Quote, without any change, the line that contains "## Round 5: VH F101->Y and VH R106->N" and all lines that follow it to the end of the data below.

Source information:
>>

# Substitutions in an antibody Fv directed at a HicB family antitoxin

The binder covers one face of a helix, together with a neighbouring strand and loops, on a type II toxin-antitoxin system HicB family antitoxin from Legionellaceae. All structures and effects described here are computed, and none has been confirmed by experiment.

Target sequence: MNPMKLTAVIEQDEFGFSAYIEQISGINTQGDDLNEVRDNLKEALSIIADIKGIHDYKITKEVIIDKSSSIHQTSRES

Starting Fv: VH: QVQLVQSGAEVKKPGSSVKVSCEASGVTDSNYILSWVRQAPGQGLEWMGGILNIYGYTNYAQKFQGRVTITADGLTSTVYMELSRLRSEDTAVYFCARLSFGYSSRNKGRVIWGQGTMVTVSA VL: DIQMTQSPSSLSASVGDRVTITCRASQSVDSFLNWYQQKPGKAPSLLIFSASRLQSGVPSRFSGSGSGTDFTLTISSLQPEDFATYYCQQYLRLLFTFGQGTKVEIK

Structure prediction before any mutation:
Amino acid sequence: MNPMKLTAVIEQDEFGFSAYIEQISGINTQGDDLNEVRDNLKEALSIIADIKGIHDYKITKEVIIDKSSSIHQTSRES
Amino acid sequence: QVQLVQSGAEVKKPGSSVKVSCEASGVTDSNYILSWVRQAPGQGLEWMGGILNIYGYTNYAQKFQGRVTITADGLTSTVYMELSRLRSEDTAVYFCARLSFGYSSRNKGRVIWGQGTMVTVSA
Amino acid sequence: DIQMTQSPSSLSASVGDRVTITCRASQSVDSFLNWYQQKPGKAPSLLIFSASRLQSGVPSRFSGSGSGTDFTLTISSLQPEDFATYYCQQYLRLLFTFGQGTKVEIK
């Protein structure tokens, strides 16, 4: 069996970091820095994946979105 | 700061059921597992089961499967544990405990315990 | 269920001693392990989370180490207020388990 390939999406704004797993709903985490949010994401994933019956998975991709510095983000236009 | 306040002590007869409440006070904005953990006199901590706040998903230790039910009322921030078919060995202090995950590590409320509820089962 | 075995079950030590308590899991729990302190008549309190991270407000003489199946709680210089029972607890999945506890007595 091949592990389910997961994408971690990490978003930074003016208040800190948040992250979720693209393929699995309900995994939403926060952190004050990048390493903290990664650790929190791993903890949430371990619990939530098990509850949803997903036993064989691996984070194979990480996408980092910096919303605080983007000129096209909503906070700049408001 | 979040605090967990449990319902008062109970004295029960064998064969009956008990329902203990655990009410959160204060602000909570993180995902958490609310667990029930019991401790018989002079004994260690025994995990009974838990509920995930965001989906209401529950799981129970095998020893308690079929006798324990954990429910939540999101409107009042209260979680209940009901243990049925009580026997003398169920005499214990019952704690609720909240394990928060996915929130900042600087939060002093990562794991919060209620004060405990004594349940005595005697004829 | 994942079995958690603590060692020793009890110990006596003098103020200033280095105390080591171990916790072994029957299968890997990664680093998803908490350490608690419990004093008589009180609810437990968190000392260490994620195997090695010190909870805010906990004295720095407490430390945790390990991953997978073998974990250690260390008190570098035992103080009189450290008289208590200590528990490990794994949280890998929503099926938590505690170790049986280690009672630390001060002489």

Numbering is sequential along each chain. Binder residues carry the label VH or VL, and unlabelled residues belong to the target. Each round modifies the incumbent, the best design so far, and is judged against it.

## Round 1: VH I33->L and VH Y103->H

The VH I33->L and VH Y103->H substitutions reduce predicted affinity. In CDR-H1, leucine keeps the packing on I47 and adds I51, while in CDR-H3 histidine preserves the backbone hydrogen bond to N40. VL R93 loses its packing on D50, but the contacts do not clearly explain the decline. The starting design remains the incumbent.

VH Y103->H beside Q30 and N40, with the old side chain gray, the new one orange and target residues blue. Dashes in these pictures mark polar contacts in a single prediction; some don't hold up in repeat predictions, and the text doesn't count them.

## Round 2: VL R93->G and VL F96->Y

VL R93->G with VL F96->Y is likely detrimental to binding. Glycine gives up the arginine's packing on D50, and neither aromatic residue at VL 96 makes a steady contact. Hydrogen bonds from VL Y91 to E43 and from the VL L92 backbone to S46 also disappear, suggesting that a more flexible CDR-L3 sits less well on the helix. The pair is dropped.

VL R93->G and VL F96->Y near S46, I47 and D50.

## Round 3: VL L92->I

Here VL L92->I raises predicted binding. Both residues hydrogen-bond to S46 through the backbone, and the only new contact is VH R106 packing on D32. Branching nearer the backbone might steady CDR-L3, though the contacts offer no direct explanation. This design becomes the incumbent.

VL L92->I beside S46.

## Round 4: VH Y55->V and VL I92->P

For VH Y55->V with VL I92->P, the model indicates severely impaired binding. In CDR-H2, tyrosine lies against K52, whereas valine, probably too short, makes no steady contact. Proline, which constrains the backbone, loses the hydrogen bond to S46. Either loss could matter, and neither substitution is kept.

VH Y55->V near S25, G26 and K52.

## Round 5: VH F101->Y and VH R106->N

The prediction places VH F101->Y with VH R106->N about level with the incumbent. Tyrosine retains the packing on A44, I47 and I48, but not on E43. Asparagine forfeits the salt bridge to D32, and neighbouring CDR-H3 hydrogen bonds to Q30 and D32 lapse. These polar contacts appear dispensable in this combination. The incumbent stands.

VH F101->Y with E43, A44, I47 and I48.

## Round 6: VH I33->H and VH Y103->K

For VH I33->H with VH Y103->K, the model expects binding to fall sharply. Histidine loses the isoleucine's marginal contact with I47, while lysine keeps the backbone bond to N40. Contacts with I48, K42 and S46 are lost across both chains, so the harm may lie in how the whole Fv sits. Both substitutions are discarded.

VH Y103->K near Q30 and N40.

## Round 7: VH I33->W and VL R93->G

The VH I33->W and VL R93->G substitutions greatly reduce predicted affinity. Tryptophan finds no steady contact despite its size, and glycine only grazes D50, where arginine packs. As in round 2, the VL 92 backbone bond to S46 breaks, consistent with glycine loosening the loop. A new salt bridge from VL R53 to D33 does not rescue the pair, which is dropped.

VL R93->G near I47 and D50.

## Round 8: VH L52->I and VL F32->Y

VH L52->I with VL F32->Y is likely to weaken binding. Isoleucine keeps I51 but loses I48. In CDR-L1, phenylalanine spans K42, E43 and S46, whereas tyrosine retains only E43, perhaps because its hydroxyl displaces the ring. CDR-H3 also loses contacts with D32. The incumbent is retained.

<<

Response area:
## Round 5: VH F101->Y and VH R106->N

The prediction places VH F101->Y with VH R106->N about level with the incumbent. Tyrosine retains the packing on A44, I47 and I48, but not on E43. Asparagine forfeits the salt bridge to D32, and neighbouring CDR-H3 hydrogen bonds to Q30 and D32 lapse. These polar contacts appear dispensable in this combination. The incumbent stands.

VH F101->Y with E43, A44, I47 and I48.

## Round 6: VH I33->H and VH Y103->K

For VH I33->H with VH Y103->K, the model expects binding to fall sharply. Histidine loses the isoleucine's marginal contact with I47, while lysine keeps the backbone bond to N40. Contacts with I48, K42 and S46 are lost across both chains, so the harm may lie in how the whole Fv sits. Both substitutions are discarded.

VH Y103->K near Q30 and N40.

## Round 7: VH I33->W and VL R93->G

The VH I33->W and VL R93->G substitutions greatly reduce predicted affinity. Tryptophan finds no steady contact despite its size, and glycine only grazes D50, where arginine packs. As in round 2, the VL 92 backbone bond to S46 breaks, consistent with glycine loosening the loop. A new salt bridge from VL R53 to D33 does not rescue the pair, which is dropped.

VL R93->G near I47 and D50.

## Round 8: VH L52->I and VL F32->Y

VH L52->I with VL F32->Y is likely to weaken binding. Isoleucine keeps I51 but loses I48. In CDR-L1, phenylalanine spans K42, E43 and S46, whereas tyrosine retains only E43, perhaps because its hydroxyl displaces the ring. CDR-H3 also loses contacts with D32. The incumbent is retained.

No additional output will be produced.